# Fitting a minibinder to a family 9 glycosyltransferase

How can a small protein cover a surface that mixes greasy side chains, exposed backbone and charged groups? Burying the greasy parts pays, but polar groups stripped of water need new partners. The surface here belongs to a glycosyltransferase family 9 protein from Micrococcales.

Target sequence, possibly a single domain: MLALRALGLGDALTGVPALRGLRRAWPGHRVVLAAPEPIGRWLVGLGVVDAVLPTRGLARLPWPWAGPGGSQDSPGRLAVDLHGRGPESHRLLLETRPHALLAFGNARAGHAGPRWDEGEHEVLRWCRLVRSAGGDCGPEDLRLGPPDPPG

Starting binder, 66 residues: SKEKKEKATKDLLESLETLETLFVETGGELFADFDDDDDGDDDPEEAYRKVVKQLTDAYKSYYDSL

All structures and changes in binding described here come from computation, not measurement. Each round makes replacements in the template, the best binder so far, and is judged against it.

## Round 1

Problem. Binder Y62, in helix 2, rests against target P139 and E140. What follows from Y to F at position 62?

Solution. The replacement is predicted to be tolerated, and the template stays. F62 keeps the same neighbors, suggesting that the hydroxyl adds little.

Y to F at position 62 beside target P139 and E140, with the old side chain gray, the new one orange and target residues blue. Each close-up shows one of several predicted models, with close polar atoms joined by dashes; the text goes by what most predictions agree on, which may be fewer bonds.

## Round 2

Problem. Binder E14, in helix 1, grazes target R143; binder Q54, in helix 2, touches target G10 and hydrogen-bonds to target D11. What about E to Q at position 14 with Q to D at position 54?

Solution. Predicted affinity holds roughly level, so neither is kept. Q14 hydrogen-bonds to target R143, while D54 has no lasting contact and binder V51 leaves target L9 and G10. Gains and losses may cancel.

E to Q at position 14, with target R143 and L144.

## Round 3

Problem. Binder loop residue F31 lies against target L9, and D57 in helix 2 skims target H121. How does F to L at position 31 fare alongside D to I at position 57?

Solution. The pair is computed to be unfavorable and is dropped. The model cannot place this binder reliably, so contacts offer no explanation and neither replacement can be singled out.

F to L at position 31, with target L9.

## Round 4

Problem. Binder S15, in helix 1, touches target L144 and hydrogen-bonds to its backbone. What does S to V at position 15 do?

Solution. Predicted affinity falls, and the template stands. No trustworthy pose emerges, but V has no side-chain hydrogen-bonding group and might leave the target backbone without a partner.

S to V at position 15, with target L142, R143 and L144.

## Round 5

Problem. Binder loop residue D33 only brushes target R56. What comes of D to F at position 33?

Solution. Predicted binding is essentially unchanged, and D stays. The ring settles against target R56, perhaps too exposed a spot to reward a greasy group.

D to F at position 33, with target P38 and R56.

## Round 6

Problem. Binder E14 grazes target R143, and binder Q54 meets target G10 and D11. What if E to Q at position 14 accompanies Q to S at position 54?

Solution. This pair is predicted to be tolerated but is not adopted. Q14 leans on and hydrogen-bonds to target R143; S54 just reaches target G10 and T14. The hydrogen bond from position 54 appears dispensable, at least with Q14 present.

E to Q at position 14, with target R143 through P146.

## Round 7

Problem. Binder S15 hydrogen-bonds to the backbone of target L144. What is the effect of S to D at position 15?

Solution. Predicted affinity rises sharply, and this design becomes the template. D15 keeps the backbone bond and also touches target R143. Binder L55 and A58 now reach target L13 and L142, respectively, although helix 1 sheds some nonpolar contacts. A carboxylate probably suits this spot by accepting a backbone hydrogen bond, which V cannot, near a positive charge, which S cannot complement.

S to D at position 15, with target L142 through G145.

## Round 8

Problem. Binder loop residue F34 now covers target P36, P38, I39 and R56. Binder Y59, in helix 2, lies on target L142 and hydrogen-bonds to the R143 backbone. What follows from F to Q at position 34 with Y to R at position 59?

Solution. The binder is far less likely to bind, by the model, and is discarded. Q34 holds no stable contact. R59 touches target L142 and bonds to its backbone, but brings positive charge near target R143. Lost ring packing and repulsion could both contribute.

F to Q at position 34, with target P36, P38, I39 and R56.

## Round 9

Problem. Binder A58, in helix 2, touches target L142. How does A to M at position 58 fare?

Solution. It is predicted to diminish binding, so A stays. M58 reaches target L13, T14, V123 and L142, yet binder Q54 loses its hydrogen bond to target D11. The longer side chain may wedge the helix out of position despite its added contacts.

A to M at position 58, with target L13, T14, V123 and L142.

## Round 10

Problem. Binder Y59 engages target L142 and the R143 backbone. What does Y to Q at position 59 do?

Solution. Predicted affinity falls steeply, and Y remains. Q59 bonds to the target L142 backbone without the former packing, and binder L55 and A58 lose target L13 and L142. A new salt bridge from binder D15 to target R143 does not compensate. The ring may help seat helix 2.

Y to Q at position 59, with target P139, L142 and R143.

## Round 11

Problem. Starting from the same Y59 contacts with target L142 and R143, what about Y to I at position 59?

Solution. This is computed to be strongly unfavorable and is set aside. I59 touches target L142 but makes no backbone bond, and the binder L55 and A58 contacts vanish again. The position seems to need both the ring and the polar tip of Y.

= = = = =

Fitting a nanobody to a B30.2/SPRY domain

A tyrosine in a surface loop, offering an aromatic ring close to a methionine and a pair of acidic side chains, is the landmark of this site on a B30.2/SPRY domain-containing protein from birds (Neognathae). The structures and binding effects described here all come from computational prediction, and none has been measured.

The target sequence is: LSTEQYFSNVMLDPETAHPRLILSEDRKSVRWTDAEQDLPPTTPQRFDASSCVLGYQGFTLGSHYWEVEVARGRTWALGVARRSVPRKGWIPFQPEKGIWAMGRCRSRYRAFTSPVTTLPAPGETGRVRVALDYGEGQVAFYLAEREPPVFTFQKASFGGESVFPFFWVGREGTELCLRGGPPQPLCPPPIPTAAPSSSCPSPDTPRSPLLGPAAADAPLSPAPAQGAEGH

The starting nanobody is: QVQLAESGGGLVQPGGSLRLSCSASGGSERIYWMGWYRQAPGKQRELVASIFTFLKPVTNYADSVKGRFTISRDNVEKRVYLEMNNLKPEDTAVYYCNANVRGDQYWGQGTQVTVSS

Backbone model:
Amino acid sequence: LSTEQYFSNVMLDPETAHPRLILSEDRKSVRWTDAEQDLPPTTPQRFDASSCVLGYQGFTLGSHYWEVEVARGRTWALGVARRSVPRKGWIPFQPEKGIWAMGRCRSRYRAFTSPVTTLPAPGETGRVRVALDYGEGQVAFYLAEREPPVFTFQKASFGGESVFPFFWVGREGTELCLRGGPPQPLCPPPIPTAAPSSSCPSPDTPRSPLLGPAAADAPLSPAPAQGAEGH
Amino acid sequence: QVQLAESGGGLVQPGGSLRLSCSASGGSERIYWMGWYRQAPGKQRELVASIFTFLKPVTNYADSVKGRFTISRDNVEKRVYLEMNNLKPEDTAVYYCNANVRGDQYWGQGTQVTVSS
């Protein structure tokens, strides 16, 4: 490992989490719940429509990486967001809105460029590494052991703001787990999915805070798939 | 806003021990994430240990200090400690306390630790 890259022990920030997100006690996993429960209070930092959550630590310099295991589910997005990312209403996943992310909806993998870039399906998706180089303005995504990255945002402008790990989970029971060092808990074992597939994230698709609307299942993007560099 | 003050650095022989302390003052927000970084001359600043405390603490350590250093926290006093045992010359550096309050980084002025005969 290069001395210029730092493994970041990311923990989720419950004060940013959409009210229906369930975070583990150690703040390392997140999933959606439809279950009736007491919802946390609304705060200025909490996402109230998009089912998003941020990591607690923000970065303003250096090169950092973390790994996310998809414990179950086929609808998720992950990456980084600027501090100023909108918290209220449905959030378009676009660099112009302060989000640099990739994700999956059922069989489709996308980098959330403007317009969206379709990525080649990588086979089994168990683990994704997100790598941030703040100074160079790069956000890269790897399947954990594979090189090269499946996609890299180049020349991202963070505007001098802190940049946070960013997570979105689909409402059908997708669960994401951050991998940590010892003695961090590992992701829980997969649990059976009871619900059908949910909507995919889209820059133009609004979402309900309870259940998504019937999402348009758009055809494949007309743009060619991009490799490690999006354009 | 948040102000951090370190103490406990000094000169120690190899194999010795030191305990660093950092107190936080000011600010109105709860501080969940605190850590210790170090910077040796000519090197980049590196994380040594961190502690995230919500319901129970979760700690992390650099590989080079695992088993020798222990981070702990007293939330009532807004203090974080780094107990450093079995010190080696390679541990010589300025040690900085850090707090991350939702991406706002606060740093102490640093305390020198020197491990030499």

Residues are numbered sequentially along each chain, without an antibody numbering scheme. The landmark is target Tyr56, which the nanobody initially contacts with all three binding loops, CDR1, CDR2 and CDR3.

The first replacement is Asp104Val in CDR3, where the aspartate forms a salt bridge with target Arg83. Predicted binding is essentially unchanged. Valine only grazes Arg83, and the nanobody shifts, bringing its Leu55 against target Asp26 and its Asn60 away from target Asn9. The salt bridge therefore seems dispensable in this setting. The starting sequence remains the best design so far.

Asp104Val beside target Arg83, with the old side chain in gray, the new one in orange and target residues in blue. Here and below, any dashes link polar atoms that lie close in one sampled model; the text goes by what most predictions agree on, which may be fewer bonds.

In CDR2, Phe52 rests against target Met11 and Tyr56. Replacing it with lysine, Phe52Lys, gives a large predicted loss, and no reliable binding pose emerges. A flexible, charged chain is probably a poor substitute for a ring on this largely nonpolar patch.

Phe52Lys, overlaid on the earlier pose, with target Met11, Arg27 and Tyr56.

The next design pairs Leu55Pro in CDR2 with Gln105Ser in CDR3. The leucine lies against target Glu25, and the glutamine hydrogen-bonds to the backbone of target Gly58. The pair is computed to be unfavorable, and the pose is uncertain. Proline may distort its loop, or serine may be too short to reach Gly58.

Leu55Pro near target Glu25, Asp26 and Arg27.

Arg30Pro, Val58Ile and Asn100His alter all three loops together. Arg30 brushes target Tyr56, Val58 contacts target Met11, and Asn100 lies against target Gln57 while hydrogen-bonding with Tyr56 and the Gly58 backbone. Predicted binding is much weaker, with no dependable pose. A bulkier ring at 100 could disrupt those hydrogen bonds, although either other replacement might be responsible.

= = = = =

If a line in the entries contains the word "seems", copy that line out.

_Worked solution_:
Solution. This is computed to be strongly unfavorable and is set aside. I59 touches target L142 but makes no backbone bond, and the binder L55 and A58 contacts vanish again. The position seems to need both the ring and the polar tip of Y.
The first replacement is Asp104Val in CDR3, where the aspartate forms a salt bridge with target Arg83. Predicted binding is essentially unchanged. Valine only grazes Arg83, and the nanobody shifts, bringing its Leu55 against target Asp26 and its Asn60 away from target Asn9. The salt bridge therefore seems dispensable in this setting. The starting sequence remains the best design so far.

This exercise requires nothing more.